En Chile, el diseño de una política migratoria moderna, efectiva, abierta, humana y generosa es esencial. Pero mi temor es que, como con tantas cosas, caigamos en la improvisación, en las soluciones efectistas y atolondradas, en las ideas a medio cocinar. Mi aprensión es que legislemos para la galería: pienso en el Transantiago, en la reforma tributaria (un adefesio ineficiente y torpe), en la reforma educacional, y en tantos otros atolondros. No nos apuremos. Démonos tiempo y miremos al resto del mundo. Discutamos, tengamos debates.Más de alguien me dirá que un proyecto de ley ya lleva más de cinco años durmiendo en el Congreso, y que es el momento de aprobarlo. Ese es exactamente el punto: dormir no es lo mismo que debatir.Un ejemplo a considerar es el de Australia, un país con una política bien definida, moderna y pragmática. Ahí el proceso migratorio está basado en un sistema de puntos. Cada migrante potencial recibe puntos por distintas características. Aquellos con los mayores puntajes obtienen las visas disponibles cada año. Al mismo tiempo, el país es muy severo con quienes intentan entrar ilegalmente.Al determinar los puntos, la edad es importante -no se aceptan migrantes mayores de una cierta edad; yo ya no me puedo ir a Australia-.

El conocimiento del inglés y la experiencia anterior también juegan un rol.
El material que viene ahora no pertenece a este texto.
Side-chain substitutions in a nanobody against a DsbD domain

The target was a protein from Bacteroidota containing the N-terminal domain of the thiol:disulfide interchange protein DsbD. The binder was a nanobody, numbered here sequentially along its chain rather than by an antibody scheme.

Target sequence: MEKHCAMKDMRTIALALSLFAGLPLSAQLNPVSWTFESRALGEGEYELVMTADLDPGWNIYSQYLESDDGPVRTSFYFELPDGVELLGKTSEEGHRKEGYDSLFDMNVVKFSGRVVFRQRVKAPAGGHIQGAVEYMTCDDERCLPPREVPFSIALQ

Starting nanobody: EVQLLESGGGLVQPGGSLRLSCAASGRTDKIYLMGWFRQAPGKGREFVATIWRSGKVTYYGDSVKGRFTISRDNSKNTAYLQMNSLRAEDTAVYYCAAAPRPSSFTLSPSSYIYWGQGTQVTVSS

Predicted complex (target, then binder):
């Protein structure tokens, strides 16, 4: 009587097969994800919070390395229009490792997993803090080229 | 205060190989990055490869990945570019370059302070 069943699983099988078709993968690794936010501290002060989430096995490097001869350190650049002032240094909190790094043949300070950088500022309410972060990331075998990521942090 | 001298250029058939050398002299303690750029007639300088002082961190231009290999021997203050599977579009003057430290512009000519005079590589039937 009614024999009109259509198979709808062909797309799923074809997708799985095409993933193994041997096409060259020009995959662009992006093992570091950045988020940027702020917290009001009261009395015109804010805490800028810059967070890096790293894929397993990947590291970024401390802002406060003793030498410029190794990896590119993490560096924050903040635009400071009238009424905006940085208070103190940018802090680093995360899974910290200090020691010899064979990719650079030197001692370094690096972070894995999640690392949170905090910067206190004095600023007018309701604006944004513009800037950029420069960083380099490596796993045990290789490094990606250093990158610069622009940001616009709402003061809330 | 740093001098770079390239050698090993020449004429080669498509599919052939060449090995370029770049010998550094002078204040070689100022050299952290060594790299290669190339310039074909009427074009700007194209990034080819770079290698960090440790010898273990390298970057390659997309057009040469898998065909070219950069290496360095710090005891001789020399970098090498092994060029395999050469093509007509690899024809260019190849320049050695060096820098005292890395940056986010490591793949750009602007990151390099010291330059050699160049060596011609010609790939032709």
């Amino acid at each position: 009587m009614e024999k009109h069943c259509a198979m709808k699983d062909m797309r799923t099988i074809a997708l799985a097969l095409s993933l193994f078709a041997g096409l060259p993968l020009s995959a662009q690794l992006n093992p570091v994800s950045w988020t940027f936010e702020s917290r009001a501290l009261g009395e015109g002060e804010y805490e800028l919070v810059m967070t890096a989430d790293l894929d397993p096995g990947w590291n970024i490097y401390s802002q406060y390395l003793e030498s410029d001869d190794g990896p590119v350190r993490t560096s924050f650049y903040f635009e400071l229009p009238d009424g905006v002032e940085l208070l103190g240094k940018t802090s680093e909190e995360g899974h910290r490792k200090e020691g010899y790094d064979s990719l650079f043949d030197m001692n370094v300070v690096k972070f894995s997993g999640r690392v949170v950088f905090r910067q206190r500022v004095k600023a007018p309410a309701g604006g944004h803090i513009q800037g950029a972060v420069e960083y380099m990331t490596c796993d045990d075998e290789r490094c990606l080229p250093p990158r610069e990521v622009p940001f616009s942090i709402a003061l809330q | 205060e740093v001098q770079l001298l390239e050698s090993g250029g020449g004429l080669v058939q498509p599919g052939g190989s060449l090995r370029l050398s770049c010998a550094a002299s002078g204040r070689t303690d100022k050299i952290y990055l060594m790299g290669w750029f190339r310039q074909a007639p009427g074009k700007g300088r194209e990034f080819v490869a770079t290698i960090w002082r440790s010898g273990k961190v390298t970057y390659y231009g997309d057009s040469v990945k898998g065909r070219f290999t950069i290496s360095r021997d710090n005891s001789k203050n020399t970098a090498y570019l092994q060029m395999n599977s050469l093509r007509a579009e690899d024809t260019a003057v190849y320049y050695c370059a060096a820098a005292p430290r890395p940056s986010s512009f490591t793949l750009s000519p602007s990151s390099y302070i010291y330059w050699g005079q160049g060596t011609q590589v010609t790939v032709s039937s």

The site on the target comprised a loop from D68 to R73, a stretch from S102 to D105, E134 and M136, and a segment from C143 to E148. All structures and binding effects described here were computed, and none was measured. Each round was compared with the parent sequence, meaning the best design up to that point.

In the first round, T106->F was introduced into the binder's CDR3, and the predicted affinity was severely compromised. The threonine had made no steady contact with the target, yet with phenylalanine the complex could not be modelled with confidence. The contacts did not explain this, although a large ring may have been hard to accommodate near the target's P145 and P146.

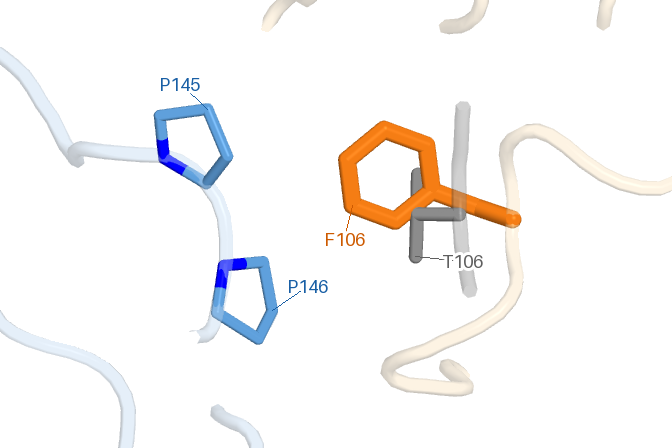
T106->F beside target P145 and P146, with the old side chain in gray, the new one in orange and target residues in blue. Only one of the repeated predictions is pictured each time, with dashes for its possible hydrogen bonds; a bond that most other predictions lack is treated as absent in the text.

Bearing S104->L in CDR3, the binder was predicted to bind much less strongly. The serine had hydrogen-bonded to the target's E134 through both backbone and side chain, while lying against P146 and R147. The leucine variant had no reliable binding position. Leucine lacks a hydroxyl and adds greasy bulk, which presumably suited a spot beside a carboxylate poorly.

Después de analizar el mercado laboral, una comisión determina qué habilidades laborales reciben la mayor cantidad de puntos. Hace unos años, cuando en la Ucla hicimos un estudio a petición del gobernador Schwarzenegger (otro inmigrante), las especialidades con mayores puntajes eran peluquero de hombres (barberos) y soldadores de “segunda clase.” Los economistas casi no obtenían puntos. Australia no los necesitaba. Un aspecto fundamental del sistema australiano es que quienes obtienen un título de educación superior en Australia reciben, de inmediato, una visa de inmigrante. Esto ha sido un enorme aliciente para que las universidades e institutos superiores mejoren su calidad y se transformen en un servicio de exportación. ¿Será este un camino de salvación para las aporreadas universidades chilenas?  Un tema para reflexionar.